L’ABM s’attend à inscrire dans ce protocole des donneurs décédés après hémorragie cérébrale massive ou anoxie cérébrale. À l’étranger, ce prélèvement a permis d’augmenter de 10 à 40 % le nombre de greffons disponibles, avec des taux de survie à 1,5 et 10 ans comparables à ceux obtenus avec des donneurs décédés en état de mort encéphalique.
« Volontairement, on ne veut pas se fixer d’objectifs chiffrés, ni bousculer les équipes », assure le Pr Bastien. Mais l’espoir est là. « Avec le protocole français qui impose la machine et met des restrictions d’âge, on aura peut-être des résultats qualitativement meilleurs que certains pays européens ».

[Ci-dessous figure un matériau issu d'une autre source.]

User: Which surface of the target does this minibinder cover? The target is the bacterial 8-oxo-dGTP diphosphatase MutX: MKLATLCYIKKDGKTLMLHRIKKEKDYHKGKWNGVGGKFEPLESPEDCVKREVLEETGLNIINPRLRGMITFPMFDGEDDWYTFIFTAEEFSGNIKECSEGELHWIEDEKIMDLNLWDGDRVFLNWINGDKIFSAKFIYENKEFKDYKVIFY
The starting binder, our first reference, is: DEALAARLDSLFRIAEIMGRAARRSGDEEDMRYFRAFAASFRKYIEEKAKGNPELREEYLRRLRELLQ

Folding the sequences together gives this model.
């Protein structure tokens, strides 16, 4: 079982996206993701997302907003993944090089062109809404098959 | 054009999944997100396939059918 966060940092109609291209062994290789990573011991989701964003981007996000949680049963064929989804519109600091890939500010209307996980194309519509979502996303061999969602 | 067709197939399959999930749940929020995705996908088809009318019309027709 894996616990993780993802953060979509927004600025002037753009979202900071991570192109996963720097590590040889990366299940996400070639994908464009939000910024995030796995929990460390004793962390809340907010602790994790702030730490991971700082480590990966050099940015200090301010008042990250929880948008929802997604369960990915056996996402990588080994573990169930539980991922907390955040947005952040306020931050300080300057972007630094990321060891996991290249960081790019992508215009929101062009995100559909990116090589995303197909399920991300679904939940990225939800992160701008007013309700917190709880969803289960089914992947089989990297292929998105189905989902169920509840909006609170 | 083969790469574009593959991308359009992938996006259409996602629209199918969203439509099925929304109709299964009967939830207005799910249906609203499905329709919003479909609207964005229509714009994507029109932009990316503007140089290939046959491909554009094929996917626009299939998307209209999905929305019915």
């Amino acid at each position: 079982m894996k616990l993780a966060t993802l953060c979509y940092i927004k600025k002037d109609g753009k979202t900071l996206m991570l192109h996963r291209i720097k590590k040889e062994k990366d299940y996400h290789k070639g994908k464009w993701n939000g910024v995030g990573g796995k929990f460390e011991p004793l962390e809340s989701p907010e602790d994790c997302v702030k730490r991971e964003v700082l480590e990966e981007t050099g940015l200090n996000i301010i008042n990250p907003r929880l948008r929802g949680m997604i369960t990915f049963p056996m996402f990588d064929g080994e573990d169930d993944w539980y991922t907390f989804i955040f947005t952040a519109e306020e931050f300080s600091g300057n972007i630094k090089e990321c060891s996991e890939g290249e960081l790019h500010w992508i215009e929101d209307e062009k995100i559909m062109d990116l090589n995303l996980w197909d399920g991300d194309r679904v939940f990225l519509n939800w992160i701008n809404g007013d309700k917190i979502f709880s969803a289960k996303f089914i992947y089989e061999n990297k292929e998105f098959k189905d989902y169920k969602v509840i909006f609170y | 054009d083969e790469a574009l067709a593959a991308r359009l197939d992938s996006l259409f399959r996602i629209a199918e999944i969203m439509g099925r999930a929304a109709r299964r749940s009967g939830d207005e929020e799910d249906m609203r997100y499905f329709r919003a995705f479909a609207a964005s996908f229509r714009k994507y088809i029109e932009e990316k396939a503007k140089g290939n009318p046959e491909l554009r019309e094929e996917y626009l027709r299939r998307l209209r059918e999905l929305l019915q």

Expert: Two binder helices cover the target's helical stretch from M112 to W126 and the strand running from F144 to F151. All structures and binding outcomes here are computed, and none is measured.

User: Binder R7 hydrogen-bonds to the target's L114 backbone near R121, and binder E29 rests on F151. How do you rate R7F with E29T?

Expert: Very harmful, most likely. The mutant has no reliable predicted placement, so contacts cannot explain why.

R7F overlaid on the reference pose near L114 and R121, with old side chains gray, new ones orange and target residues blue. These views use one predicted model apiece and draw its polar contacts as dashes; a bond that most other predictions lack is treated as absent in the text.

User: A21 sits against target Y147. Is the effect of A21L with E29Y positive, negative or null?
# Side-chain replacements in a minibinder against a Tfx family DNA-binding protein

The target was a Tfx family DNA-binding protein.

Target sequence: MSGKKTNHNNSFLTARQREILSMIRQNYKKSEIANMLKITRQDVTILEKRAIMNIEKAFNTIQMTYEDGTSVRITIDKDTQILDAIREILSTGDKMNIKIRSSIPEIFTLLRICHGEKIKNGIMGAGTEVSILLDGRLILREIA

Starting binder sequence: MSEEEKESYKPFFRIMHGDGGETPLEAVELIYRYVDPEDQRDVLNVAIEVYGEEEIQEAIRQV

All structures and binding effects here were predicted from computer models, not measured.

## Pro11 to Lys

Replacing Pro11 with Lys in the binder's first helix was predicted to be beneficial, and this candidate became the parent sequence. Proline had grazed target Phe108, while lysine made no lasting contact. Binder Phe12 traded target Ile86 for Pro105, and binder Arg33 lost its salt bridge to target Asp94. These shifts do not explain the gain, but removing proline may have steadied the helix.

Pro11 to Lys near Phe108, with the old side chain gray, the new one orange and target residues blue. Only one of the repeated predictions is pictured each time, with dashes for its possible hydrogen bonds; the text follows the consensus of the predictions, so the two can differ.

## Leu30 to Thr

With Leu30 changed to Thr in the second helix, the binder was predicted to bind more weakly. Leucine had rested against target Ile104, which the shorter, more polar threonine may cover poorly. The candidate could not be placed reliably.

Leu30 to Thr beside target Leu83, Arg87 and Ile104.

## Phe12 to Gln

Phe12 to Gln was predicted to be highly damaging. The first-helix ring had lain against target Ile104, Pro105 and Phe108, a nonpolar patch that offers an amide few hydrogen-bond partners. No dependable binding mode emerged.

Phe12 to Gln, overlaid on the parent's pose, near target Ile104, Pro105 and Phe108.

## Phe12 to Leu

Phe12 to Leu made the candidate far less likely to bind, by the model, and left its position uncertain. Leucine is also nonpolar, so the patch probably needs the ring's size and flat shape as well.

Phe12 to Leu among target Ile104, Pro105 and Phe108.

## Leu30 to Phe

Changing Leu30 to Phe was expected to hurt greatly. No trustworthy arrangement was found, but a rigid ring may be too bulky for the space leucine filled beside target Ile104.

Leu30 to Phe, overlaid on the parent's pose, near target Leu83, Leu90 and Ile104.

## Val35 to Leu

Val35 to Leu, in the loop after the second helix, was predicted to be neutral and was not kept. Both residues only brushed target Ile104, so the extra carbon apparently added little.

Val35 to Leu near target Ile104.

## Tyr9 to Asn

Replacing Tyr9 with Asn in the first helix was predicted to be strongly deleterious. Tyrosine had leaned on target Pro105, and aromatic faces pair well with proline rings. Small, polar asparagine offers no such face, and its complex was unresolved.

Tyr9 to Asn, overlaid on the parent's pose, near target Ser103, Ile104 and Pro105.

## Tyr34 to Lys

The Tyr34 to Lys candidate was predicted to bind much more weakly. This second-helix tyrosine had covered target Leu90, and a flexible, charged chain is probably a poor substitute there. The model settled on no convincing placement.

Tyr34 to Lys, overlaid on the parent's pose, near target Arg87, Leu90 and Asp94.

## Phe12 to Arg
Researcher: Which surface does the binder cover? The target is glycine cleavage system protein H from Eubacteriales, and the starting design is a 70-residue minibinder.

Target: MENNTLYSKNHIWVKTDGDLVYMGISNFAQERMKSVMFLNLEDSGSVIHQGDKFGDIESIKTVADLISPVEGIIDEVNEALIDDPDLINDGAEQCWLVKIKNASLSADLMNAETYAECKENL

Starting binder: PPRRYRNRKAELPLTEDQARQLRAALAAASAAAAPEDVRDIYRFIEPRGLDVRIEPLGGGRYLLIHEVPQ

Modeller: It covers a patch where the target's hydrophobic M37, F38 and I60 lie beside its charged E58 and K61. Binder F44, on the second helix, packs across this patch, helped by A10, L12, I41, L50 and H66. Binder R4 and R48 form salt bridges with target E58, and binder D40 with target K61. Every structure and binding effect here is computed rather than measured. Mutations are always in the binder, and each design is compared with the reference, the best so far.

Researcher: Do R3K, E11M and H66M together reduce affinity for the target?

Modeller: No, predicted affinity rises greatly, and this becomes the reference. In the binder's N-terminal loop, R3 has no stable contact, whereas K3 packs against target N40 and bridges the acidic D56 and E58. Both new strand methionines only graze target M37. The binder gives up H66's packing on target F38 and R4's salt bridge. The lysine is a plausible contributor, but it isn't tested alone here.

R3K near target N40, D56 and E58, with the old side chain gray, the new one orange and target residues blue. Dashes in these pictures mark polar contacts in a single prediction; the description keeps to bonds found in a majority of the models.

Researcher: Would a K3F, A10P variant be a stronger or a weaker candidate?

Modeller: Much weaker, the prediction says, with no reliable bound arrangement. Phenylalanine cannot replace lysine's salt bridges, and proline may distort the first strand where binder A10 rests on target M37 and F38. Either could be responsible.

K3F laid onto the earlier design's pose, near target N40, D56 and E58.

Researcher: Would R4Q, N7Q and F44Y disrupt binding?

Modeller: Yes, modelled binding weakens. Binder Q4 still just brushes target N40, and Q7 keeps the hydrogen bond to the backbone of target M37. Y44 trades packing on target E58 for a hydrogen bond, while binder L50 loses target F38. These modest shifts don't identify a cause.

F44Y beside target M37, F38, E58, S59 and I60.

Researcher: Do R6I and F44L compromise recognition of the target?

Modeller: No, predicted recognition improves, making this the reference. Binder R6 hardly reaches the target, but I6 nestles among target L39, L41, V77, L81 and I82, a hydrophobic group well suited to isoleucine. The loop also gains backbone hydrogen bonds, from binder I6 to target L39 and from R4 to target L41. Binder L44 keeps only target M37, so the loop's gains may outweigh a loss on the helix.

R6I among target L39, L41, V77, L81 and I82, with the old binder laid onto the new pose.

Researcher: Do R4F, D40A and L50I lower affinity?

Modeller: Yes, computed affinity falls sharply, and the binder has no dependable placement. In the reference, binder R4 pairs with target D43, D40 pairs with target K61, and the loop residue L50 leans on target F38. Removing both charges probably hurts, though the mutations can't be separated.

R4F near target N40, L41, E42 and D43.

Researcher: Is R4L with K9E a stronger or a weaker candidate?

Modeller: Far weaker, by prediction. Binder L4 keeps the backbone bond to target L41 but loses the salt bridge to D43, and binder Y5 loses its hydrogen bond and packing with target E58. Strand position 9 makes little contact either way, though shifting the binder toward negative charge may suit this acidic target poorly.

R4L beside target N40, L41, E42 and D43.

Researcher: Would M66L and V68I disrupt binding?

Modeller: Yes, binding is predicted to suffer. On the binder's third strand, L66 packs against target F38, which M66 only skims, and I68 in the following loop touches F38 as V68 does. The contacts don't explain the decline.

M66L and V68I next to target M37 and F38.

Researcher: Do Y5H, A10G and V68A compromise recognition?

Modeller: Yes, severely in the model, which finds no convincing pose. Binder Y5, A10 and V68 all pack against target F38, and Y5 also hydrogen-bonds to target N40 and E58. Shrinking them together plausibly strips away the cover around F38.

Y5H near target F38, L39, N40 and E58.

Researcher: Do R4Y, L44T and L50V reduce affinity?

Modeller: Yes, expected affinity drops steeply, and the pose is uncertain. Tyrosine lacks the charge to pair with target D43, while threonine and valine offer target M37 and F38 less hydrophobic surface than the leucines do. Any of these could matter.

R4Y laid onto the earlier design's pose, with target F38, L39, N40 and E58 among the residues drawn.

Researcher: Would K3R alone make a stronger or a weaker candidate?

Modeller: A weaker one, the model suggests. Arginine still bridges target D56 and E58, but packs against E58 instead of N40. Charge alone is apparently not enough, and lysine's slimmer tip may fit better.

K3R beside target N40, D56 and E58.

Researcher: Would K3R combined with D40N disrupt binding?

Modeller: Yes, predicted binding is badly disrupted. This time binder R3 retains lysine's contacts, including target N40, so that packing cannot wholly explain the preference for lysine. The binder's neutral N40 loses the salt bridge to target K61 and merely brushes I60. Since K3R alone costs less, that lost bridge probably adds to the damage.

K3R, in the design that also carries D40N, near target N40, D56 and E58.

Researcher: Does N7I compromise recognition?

*Classification internationale de Maastricht 1995- révisée en 2013 : Catégorie 1 : arrêt cardiaque hors prise en charge médicale ; catégorie 2 : arrêt cardiaque incontrôlé après échec des tentatives de réanimation ; catégorie 3 : arrêt cardiaque consécutif à une décision d’arrêt programmé des traitements en raison de leur pronostic ; catégorie 4 : arrêt cardiaque lié à l’échec du maintien des fonctions vitales sur un défunt en état de mort encéphalique.